The letter from the U.S. House of Representatives' Committee on Financial Services says, "On June 24, 2011, the Subcommittee on Capital Markets and Government Sponsored Enterprises held a hearing entitled, "Oversight of the Mutual Fund Industry: Ensuring Market Stability and Investor Confidence." This hearing ... included extensive discussion of the numerous issues facing the mutual fund industry."

It explains, "One of the issues discussed during the hearing was the advisability of requiring money market mutual funds to have floating net asset values (NAVs). On this issue, the majority of the witnesses cautioned against such an approach. For example, Professor Mercer Bullard of the University of Mississippi School of Law stated that "requiring [MMMFs] to float their NAVs would eliminate an investment option chosen by tens of millions of investors as the best option for their safe money, only to re-create precisely the same problem in floating NAV funds that these funds were intended to solve." Paul Stevens, the President & CEO of the Investment Company Institute, also expressed skepticism ... stating that "[t]here is compelling evidence that a substantial portion of money market fund investors either would be unable or unwilling to use a floating NAV money market fund" and "the primary effect of requiring money market funds to float their NAVs would be a major restructuring and reordering of intermediation in the short-term credit markets, which would not reduce -- and might well increase -- systematic risk."

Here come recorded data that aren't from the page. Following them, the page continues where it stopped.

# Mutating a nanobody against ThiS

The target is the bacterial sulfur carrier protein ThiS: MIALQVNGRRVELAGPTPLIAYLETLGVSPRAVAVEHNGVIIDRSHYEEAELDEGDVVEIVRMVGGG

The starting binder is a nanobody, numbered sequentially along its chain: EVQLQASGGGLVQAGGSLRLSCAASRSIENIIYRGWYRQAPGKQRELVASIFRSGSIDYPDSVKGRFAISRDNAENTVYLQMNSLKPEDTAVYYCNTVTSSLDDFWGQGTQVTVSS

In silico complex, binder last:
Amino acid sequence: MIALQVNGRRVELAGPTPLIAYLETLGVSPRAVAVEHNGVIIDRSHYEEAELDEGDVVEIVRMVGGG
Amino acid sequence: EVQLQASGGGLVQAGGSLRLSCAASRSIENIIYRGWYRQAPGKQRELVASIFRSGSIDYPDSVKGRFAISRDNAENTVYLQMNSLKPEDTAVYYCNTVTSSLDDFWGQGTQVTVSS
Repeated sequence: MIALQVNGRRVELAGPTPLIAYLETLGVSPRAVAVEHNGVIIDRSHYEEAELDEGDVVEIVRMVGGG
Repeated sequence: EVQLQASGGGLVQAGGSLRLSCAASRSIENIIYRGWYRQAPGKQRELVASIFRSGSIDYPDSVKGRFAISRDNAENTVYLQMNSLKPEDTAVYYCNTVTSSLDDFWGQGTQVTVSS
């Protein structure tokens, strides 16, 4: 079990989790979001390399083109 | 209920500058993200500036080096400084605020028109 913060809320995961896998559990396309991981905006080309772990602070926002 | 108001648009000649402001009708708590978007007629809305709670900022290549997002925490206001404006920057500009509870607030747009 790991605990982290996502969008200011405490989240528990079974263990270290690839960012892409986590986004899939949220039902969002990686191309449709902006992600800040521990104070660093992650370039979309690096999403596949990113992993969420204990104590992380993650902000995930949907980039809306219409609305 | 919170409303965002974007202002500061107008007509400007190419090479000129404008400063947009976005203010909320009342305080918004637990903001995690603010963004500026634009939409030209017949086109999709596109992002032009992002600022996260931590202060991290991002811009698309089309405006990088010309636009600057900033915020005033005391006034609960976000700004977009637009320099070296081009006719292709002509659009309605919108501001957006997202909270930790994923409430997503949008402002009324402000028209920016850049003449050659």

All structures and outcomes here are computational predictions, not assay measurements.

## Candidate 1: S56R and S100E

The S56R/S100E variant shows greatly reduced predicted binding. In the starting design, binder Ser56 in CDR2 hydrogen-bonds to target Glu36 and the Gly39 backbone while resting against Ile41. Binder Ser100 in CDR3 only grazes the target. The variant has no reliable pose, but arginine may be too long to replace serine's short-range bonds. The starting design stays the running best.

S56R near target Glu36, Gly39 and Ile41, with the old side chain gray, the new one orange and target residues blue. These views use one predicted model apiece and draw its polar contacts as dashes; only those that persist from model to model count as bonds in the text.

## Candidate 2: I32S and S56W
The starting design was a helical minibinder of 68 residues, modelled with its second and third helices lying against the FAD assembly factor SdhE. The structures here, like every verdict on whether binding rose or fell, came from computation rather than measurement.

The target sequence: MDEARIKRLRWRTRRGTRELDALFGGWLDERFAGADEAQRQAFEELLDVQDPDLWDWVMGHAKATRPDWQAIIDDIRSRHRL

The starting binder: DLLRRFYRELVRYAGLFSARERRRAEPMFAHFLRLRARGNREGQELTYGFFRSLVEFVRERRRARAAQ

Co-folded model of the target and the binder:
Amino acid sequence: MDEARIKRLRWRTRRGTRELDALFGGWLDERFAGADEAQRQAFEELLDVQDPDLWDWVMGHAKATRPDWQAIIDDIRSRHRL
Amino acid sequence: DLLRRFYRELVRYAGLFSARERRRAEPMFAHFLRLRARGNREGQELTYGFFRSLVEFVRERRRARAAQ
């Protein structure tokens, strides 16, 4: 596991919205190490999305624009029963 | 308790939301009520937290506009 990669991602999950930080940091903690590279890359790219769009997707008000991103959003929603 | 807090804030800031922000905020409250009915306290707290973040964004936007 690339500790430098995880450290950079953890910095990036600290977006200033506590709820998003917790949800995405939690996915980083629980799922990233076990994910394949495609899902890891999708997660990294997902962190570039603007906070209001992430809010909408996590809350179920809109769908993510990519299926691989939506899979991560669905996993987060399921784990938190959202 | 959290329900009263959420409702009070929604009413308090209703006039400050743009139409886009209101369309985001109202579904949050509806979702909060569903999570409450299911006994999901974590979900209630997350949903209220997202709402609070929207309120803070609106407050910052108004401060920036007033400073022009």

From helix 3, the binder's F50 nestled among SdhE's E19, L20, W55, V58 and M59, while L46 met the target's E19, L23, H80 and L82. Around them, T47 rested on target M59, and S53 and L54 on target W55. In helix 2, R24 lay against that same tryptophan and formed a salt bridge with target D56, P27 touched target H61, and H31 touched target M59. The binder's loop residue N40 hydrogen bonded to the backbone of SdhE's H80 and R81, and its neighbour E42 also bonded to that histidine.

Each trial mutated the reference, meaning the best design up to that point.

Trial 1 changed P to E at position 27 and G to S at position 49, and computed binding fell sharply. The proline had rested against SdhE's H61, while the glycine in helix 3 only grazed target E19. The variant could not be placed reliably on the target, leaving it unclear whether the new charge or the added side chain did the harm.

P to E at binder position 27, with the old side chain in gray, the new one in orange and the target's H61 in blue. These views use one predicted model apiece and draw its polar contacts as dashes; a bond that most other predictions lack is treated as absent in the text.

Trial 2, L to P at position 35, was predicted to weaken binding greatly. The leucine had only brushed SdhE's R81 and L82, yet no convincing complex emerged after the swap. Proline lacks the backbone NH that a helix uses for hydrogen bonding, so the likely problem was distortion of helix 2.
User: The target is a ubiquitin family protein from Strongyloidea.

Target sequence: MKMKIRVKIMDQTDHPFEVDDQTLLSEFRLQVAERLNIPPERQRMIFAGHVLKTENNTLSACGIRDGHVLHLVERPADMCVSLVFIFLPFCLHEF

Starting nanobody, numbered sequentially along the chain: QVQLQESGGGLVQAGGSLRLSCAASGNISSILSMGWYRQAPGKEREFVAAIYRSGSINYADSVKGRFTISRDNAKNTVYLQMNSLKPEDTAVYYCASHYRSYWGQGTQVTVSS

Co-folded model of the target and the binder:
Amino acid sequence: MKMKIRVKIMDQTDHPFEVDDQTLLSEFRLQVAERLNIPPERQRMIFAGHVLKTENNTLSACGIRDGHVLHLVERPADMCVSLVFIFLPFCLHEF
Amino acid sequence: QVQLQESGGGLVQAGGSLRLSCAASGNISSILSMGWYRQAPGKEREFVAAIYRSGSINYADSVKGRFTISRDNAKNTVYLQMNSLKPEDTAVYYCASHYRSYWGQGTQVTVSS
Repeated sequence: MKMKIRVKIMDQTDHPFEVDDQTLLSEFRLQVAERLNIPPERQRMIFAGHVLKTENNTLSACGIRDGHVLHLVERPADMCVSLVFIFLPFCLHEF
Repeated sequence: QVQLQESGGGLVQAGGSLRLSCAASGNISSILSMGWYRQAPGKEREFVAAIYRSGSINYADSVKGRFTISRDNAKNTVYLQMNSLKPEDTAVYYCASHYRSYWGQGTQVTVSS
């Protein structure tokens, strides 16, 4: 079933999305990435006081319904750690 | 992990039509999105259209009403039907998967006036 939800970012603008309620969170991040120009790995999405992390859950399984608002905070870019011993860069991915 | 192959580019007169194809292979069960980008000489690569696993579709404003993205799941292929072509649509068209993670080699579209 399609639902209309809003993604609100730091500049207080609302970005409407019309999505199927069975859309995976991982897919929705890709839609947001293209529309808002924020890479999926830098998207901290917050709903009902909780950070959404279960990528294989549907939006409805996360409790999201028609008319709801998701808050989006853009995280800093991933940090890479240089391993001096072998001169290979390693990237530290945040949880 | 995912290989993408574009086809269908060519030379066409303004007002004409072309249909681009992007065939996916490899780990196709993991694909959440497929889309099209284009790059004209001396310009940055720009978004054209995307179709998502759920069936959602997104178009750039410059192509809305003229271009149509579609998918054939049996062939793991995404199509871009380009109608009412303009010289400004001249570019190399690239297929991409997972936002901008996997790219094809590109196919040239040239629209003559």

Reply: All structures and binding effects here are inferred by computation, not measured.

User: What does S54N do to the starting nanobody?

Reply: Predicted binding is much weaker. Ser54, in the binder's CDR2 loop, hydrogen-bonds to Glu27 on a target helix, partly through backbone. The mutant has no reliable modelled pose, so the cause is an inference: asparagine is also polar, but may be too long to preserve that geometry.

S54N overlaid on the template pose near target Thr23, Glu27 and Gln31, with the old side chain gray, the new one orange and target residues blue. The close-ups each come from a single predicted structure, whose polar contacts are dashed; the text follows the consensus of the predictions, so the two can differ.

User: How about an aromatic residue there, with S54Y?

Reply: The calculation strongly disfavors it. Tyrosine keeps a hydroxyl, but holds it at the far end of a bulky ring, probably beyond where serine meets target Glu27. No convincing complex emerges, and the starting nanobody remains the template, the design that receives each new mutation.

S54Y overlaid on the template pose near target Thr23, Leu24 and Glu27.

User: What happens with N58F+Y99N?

The Bachus and Garrett letter continues, "Given the testimony received by the Subcommittee on June 24, it was somewhat surprising when you told the Senate Banking Committee on July 21, 2011 that the Securities & Exchange Commission was "actively discussing floating NAVs" as a way to ensure that we do not have a "run on money market funds." To assist the Committee in reconciling the views expressed by many of the witnesses at our June 24 hearing with the Commission's active consideration of proposals to "float the NAV," we would appreciate your answers to the following questions."

The letter asks, "Do investors understand that money market mutual funds pose some risks and are not insured deposits? If not, could the SEC enhance existing disclosures which explain money market mutual fund risks? Do all investors know that a money market mutual fund's net asset value has the ability to fall below one dollar? Are there ways to increase transparency around a fund's net asset value without the floating NAV? Do all money market mutual funds pose the same risks to the U.S. financial system?"

It also queries, "What has been the success or failure of the SEC's 2010 reforms to the money market fund Rule 2a-7? Do investors and the capital markets have better information about the product as a result of the changes? Have the Rule 2a-7 reforms changed the behavior of money market mutual fund providers, boards and investors? What would happy to the long-term viability of money market mutual funds if the Commission required the net asset value to float? Would requiring money market funds to float their net asset values have negative consequences on the ability of both the public and private sectors to meet their short-term funding needs?"

Finally, the Committee asks, "What empirical evidence does the Commission have to support a floating net asset value for money market mutual funds? Could the Commission prevent future stress on money market mutual funds with enhanced oversight by using its authority to require a fund provider to de-leverage certain assets, or is the floating net asset value the Commission's only option to prevent a run on one or more funds?"

The letter concludes, "Money market mutual funds play a very important role in our economy, holding approximately $2.7 trillion in assets, and thus any action on the Commission's part to alter the composition of these products must ensure that the end result is a viable and stable market, and that U.S. companies and states and municipalities continue to have access to necessary sources of short-term funding. We look forward to receiving your responses to the above questions by August 26, 2011."